電話裡,劉海開口說:“你和那個機場職工的人講吓,等我電話通知。”
丁大志點了點頭:“行。”
在掛了電話後,邊上楊三狗突然吐了口:“他麼甚麼東西。”
‘來深市這麼多年了,這種官僚作風的人,這特麼就第一次遇到。’
“還只是機場裡的一個小領導,不知道的,還以為他是市長呢。
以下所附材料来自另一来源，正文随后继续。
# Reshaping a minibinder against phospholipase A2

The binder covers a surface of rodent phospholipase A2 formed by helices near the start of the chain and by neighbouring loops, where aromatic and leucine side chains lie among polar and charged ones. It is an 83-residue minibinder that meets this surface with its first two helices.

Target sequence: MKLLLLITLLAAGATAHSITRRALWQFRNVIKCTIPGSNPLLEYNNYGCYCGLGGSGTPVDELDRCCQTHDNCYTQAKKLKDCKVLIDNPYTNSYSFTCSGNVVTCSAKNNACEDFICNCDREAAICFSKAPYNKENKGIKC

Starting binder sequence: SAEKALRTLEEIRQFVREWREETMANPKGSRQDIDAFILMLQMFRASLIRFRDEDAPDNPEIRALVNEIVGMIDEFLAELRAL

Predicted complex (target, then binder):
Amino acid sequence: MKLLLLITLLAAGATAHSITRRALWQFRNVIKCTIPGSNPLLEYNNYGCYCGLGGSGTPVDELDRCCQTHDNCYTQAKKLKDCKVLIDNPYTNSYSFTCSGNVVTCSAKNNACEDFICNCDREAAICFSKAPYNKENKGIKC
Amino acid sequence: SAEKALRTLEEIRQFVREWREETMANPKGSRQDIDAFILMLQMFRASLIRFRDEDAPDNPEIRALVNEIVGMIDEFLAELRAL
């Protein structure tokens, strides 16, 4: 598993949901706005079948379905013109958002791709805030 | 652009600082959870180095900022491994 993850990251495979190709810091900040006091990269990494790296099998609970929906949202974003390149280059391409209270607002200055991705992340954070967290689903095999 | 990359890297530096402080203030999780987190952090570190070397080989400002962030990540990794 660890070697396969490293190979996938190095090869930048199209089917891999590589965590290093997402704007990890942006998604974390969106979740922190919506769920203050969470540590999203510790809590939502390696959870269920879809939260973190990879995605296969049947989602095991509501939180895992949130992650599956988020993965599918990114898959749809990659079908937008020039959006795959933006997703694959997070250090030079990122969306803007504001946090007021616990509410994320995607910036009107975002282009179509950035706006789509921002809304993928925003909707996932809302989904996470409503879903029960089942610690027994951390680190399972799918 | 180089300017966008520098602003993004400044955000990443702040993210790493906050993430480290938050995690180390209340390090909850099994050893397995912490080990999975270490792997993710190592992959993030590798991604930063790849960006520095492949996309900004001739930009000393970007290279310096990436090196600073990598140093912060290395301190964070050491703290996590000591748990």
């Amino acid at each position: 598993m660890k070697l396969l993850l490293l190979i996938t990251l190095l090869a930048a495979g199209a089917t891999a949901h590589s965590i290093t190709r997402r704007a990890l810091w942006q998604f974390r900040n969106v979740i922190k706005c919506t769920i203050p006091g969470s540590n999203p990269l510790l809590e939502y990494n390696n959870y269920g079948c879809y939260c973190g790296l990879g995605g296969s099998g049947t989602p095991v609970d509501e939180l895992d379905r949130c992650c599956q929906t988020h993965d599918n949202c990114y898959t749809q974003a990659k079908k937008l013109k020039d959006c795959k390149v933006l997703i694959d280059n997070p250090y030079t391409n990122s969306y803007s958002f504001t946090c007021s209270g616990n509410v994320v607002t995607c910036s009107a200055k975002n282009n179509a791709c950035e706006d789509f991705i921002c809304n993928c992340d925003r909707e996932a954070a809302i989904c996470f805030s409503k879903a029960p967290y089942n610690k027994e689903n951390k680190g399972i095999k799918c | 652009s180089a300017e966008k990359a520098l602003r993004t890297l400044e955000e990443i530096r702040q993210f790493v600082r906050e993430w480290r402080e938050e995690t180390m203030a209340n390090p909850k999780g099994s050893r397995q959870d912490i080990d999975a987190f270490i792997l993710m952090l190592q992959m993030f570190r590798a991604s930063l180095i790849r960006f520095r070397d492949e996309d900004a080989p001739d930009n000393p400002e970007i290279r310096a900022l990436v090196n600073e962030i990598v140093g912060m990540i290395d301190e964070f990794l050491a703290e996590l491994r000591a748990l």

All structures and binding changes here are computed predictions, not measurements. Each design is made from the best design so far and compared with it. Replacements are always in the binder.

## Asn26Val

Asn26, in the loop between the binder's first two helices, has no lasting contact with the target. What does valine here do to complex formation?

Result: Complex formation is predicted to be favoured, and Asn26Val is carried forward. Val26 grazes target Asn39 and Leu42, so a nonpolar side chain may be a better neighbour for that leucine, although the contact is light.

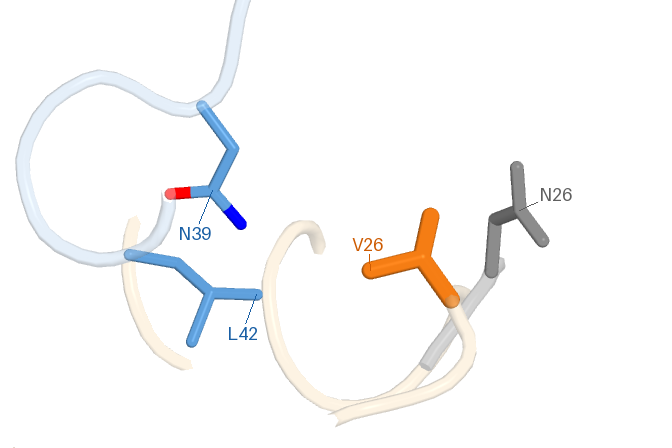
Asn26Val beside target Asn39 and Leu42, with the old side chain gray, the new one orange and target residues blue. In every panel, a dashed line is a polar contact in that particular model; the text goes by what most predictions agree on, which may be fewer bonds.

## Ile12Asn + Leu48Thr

”
劉海循著他目光看了過去,只見那個楊主任正從機場大廳內部走出來。
神態冰冷。
可能也是看到了外面的劉海他們。
於是二話不說,抓著邊上的保安不由分說的開始各種教育。
教育了甚麼,達到了甚麼教育目的,這不是主要的。
主要的是,讓別人感覺到他的官氣逼人,做給劉海他們看。
那機場保衛科的同志鬱悶得心裡一直在罵娘。
我特麼也沒有做錯甚麼啊,就站這裡一動不動,這個小領導怎麼瘋狗一樣。
逮著人就開始咬人。
楊主任罵人的時候,餘光還時不時的看向劉海他們。
分明是在觀察他們的態度。
沒成想,楊三狗也注意到了這傢伙的小心思。
這傢伙可是個脖子比甚麼都硬朗的人,你拿這種小把戲,小心思來和我較勁?
我能把你渾身的血,氣的直接把你天靈蓋給掀飛。
所以楊三狗故意對著楊主任朝著地上吐了口,然後嘴角閃過了一絲鄙夷之色。
當做甚麼都沒有看到,轉頭。
包括劉海,也僅僅是非常冰冷的看了他一眼,恰到好處的透露出無盡漠視之感後轉頭。